Segment Open

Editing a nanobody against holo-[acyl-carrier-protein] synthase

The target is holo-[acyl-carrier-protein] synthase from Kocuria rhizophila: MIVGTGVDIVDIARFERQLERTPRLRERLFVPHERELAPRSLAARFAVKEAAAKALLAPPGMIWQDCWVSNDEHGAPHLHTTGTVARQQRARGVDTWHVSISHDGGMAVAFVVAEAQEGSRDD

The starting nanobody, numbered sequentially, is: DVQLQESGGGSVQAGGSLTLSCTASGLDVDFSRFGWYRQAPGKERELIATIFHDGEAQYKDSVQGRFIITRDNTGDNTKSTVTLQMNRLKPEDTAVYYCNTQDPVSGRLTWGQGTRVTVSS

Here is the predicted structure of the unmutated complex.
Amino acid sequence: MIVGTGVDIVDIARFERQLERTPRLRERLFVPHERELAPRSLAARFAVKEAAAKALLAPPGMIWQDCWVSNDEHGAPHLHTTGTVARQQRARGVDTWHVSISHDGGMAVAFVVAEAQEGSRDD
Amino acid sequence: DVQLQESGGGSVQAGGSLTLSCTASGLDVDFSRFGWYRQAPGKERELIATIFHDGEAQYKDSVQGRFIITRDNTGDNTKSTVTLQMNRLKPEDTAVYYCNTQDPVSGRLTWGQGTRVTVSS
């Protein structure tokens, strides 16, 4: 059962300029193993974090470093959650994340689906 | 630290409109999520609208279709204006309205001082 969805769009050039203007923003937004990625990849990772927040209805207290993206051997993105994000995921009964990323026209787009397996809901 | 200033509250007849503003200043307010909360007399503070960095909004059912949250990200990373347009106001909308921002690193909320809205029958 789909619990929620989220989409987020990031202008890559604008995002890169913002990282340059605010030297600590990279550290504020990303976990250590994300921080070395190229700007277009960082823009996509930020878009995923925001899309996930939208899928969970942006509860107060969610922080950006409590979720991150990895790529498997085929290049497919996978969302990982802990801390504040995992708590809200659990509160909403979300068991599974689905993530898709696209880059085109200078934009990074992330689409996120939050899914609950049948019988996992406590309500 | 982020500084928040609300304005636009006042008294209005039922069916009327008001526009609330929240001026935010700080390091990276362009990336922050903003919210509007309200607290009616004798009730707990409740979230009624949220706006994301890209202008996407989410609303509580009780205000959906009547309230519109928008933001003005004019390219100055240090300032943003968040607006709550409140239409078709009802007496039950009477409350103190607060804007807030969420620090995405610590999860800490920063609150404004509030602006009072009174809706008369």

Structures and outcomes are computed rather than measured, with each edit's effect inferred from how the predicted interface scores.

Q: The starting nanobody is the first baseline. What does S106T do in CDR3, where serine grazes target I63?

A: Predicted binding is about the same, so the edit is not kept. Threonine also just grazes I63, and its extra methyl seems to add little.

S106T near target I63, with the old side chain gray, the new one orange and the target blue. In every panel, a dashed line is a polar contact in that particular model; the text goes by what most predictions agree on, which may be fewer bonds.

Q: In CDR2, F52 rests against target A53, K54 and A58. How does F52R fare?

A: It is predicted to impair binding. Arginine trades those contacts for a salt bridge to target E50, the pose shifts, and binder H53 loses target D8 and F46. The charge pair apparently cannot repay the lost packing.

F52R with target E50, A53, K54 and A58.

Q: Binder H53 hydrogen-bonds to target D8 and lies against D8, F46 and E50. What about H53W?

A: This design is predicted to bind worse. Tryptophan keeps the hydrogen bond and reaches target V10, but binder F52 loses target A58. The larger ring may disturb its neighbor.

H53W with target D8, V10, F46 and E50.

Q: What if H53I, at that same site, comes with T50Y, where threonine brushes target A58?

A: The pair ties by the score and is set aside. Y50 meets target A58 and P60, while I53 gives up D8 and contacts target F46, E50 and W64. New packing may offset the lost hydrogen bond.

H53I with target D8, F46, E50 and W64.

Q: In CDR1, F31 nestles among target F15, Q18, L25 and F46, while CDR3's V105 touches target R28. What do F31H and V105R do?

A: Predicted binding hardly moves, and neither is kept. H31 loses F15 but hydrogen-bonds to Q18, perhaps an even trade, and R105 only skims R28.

Segment Closed
Segment Open

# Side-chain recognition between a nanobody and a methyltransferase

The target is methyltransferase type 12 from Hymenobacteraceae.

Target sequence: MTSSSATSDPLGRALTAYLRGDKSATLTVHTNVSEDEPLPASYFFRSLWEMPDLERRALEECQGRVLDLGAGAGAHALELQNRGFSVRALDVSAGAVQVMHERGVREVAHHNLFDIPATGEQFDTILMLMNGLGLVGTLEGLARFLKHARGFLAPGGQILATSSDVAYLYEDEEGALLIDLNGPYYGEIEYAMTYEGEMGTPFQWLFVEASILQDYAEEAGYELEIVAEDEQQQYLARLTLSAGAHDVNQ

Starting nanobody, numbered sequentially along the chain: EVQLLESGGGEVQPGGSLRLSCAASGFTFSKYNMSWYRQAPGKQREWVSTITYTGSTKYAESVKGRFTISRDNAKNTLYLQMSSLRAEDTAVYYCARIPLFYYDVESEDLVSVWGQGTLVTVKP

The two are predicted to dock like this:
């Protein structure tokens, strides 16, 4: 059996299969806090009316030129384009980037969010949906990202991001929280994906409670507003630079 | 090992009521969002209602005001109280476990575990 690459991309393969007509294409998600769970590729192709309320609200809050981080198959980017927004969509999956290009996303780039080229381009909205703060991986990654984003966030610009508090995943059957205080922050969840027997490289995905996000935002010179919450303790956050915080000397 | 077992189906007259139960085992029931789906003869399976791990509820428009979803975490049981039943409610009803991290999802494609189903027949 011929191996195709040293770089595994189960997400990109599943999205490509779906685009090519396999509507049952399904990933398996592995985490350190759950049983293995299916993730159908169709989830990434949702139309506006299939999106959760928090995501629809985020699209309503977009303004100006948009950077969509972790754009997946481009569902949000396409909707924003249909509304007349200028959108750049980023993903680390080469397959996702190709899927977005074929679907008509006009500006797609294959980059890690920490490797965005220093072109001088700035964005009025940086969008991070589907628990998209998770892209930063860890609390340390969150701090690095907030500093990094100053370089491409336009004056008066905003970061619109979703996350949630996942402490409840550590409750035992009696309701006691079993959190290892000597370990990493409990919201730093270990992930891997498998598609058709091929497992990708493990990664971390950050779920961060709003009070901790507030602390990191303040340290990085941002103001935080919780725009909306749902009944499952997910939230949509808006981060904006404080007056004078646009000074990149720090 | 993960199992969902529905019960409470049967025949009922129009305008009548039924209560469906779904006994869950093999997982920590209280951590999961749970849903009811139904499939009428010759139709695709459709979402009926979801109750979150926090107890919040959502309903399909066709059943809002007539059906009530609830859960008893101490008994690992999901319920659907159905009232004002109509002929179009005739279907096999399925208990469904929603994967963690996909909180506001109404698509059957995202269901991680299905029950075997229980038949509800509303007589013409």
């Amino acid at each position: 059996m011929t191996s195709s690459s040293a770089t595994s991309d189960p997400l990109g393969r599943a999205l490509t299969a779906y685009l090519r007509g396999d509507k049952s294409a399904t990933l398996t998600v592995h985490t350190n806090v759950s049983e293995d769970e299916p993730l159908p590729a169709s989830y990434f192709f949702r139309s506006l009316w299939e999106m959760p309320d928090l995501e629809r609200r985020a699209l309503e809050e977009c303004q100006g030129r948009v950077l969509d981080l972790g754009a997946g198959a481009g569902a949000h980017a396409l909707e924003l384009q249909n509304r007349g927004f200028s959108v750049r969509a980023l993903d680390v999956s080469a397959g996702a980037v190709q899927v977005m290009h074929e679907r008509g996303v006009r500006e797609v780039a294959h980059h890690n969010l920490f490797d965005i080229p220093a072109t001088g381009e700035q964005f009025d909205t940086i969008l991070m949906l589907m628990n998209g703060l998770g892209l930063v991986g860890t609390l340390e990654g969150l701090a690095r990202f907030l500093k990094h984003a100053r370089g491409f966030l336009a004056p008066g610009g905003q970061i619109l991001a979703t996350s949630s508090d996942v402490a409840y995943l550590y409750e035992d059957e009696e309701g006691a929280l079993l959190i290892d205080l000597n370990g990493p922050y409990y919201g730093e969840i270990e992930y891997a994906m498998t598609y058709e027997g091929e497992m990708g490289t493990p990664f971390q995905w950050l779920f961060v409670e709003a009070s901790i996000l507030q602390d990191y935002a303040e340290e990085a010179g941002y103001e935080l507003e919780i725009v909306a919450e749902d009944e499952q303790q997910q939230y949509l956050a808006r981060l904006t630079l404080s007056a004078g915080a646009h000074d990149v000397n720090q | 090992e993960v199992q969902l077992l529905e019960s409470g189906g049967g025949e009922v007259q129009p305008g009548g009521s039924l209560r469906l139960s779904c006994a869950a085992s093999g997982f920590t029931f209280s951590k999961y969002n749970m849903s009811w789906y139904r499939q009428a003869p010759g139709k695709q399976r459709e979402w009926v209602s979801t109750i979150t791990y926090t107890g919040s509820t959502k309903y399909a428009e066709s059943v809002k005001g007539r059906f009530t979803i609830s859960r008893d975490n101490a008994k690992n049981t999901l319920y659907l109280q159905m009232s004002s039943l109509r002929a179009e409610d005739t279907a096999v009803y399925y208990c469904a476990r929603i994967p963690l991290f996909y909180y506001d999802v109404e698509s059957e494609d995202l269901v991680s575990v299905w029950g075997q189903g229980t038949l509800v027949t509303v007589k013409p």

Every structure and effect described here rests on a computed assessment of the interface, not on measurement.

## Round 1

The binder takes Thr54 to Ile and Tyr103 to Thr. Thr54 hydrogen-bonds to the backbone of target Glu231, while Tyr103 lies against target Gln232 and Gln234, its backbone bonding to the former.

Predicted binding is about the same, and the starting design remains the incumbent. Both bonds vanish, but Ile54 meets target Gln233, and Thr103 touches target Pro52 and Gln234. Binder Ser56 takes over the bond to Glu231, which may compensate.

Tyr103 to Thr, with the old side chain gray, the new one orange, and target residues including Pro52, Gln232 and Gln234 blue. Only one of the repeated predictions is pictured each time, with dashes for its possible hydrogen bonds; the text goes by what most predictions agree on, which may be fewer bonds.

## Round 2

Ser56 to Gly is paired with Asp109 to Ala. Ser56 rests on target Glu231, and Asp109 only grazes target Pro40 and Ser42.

Segment Closed
Segment Open

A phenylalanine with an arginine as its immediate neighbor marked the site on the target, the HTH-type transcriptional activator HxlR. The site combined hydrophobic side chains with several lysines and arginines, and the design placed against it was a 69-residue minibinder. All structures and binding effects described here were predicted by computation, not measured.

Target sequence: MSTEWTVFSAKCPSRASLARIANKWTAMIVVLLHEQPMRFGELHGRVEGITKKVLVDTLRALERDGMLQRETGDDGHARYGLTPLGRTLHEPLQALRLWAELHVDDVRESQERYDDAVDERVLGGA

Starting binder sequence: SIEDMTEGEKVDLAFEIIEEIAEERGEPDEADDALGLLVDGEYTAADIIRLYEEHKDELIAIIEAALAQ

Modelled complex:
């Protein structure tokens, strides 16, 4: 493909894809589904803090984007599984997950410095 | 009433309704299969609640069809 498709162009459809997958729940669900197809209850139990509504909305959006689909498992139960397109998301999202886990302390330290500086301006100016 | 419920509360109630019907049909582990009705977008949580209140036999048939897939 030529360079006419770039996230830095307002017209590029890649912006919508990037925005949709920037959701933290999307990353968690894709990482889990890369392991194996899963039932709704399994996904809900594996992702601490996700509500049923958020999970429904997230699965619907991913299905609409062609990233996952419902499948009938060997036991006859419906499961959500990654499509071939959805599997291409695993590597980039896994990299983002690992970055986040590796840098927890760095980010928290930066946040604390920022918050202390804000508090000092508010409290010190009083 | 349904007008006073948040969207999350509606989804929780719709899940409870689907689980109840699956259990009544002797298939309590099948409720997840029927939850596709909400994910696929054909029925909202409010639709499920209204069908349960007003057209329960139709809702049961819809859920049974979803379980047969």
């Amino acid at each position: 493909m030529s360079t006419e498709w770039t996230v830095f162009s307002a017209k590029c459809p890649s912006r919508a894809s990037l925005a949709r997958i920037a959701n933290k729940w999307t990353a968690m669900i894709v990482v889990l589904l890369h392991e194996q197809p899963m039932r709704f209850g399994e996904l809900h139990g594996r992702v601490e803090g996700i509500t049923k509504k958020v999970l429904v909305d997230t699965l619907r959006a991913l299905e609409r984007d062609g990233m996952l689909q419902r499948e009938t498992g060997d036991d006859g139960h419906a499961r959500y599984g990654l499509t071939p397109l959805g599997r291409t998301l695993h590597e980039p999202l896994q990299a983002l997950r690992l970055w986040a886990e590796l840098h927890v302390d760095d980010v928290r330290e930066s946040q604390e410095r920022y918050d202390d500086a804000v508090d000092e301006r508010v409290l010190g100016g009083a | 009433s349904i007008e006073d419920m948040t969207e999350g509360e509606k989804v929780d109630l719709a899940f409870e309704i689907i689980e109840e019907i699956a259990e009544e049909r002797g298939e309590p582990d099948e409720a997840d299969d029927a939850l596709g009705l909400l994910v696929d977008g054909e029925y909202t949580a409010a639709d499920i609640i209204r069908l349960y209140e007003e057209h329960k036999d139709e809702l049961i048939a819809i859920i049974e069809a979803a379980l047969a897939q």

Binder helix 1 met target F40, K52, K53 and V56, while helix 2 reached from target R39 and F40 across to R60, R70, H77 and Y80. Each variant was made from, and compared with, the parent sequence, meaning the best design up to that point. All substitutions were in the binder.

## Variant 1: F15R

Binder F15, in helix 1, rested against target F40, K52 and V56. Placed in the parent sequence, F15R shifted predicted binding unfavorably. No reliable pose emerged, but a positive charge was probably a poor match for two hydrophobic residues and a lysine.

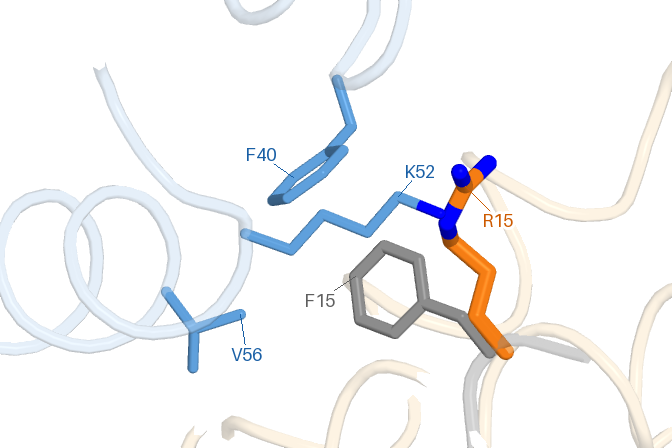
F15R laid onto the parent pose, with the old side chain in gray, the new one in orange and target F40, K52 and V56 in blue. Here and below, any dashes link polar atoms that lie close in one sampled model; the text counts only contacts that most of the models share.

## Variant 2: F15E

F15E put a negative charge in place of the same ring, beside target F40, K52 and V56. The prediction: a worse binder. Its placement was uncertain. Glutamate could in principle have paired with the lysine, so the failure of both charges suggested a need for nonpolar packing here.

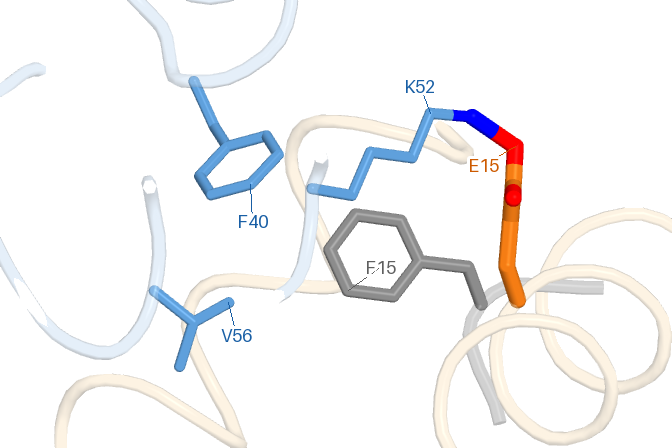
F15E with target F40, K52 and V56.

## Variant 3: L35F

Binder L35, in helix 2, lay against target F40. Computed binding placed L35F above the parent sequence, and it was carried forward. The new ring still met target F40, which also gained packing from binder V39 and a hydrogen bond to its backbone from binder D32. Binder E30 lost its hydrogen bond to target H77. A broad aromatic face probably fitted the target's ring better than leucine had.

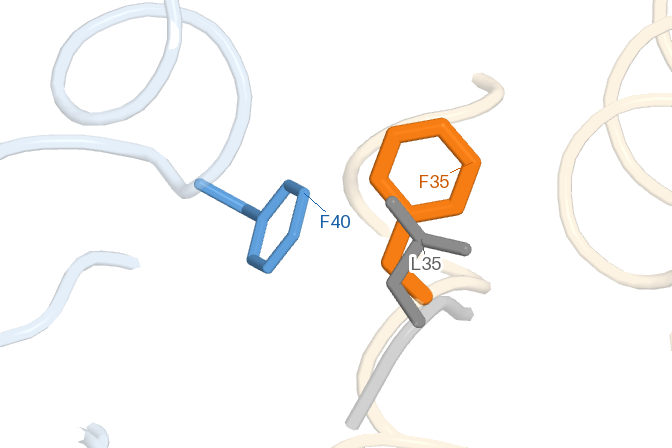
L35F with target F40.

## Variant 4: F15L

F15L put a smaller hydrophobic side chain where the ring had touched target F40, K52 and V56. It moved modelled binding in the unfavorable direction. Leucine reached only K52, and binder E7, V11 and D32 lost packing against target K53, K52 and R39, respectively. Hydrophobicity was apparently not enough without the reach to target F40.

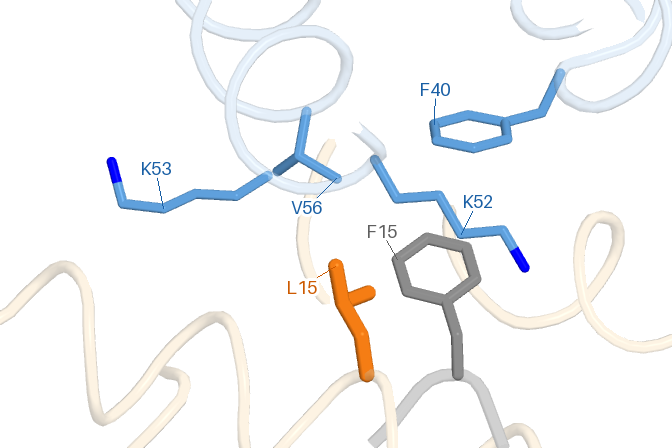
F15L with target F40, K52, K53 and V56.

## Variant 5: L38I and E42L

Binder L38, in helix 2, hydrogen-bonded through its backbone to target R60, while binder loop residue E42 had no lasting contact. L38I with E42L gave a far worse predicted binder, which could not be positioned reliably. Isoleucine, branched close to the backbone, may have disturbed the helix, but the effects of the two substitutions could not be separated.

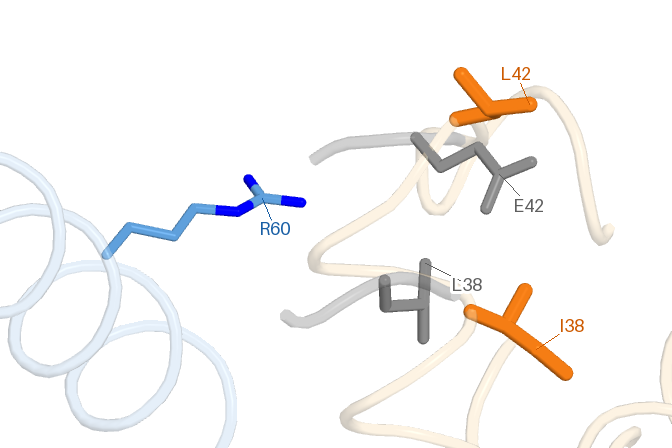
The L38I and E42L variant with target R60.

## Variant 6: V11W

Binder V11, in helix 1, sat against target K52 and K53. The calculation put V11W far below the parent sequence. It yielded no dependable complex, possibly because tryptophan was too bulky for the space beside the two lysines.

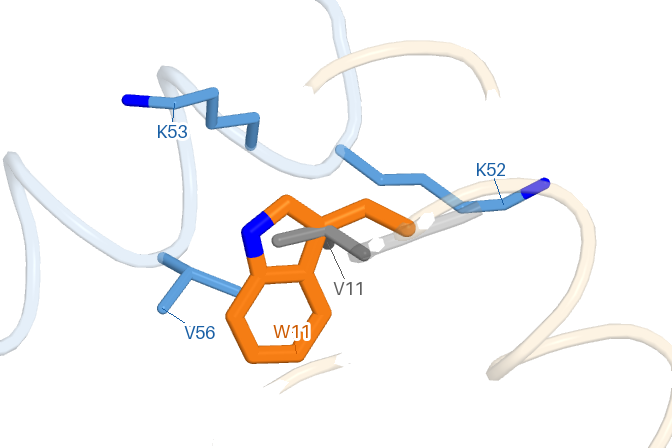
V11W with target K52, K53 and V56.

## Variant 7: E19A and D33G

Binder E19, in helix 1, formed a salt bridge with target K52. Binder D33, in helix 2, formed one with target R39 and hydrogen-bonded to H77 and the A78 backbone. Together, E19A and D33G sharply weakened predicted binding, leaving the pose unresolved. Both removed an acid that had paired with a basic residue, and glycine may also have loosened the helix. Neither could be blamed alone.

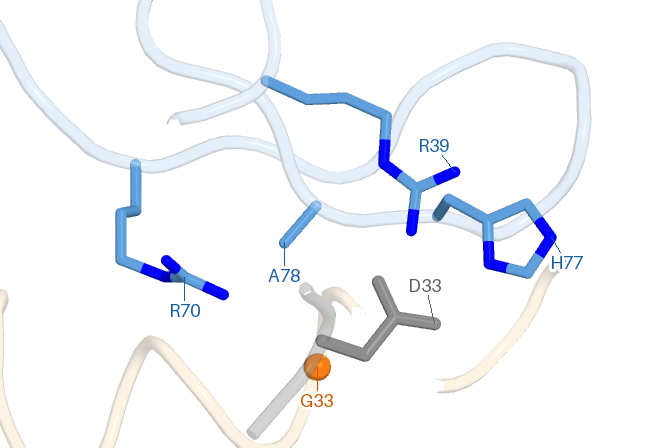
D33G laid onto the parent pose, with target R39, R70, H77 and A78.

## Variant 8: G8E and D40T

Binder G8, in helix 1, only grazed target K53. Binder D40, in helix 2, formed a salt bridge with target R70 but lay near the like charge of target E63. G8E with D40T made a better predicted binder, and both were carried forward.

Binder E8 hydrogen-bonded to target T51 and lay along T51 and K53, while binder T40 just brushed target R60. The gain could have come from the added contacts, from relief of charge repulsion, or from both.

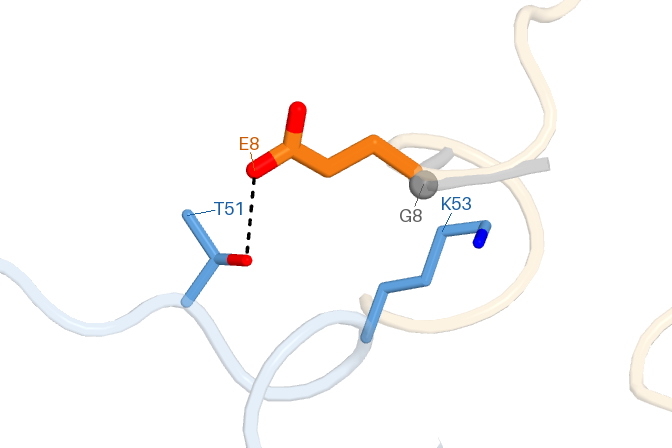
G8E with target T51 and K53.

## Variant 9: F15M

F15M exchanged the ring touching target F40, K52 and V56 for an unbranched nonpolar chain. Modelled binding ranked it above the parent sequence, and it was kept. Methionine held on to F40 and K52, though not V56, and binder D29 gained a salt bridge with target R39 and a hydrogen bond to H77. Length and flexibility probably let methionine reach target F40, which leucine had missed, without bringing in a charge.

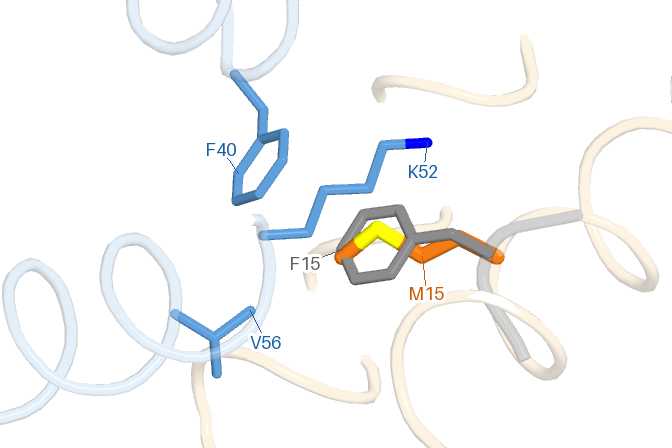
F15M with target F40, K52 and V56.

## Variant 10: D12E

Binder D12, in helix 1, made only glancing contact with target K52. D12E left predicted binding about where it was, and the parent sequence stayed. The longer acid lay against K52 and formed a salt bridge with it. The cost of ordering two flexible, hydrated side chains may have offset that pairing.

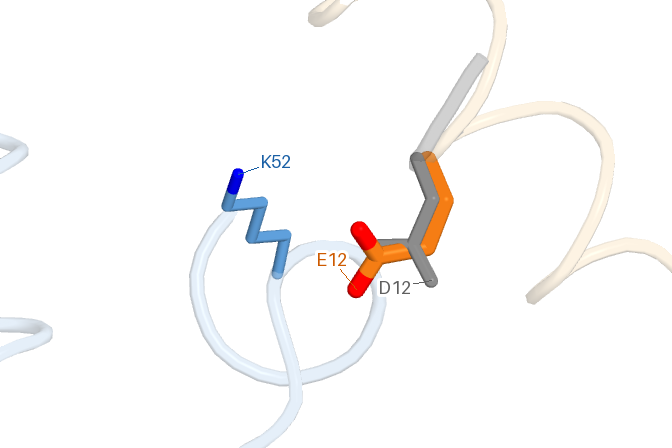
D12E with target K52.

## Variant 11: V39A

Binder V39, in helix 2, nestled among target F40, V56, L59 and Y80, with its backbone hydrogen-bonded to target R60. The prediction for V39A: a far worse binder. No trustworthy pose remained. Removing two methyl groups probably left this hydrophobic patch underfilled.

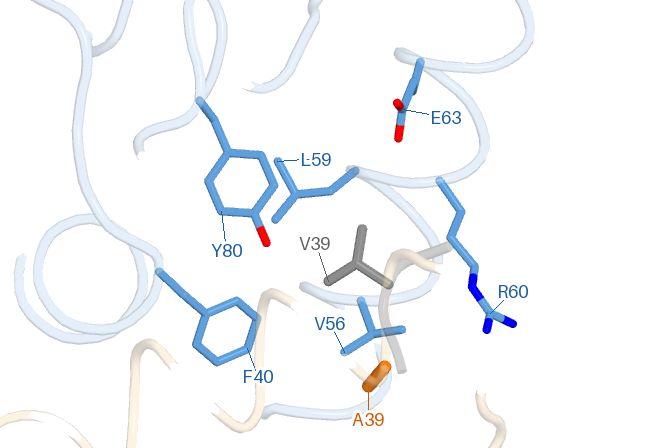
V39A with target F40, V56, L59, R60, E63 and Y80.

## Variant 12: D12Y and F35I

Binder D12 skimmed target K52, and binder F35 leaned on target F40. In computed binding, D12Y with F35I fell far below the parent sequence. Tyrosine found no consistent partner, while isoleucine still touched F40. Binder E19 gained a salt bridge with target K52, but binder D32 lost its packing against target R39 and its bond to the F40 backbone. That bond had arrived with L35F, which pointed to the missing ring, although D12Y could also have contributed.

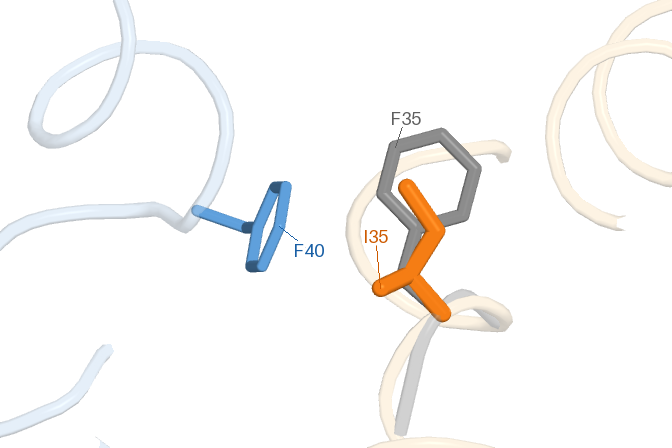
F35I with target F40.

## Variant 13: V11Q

Segment Closed

# TASK INSTRUCTIONS:
Reproduce each line of the records in which "left" appears.

# ANSWER FOR THIS EXERCISE:
Binder D12, in helix 1, made only glancing contact with target K52. D12E left predicted binding about where it was, and the parent sequence stayed. The longer acid lay against K52 and formed a salt bridge with it. The cost of ordering two flexible, hydrated side chains may have offset that pairing.
Binder V39, in helix 2, nestled among target F40, V56, L59 and Y80, with its backbone hydrogen-bonded to target R60. The prediction for V39A: a far worse binder. No trustworthy pose remained. Removing two methyl groups probably left this hydrophobic patch underfilled.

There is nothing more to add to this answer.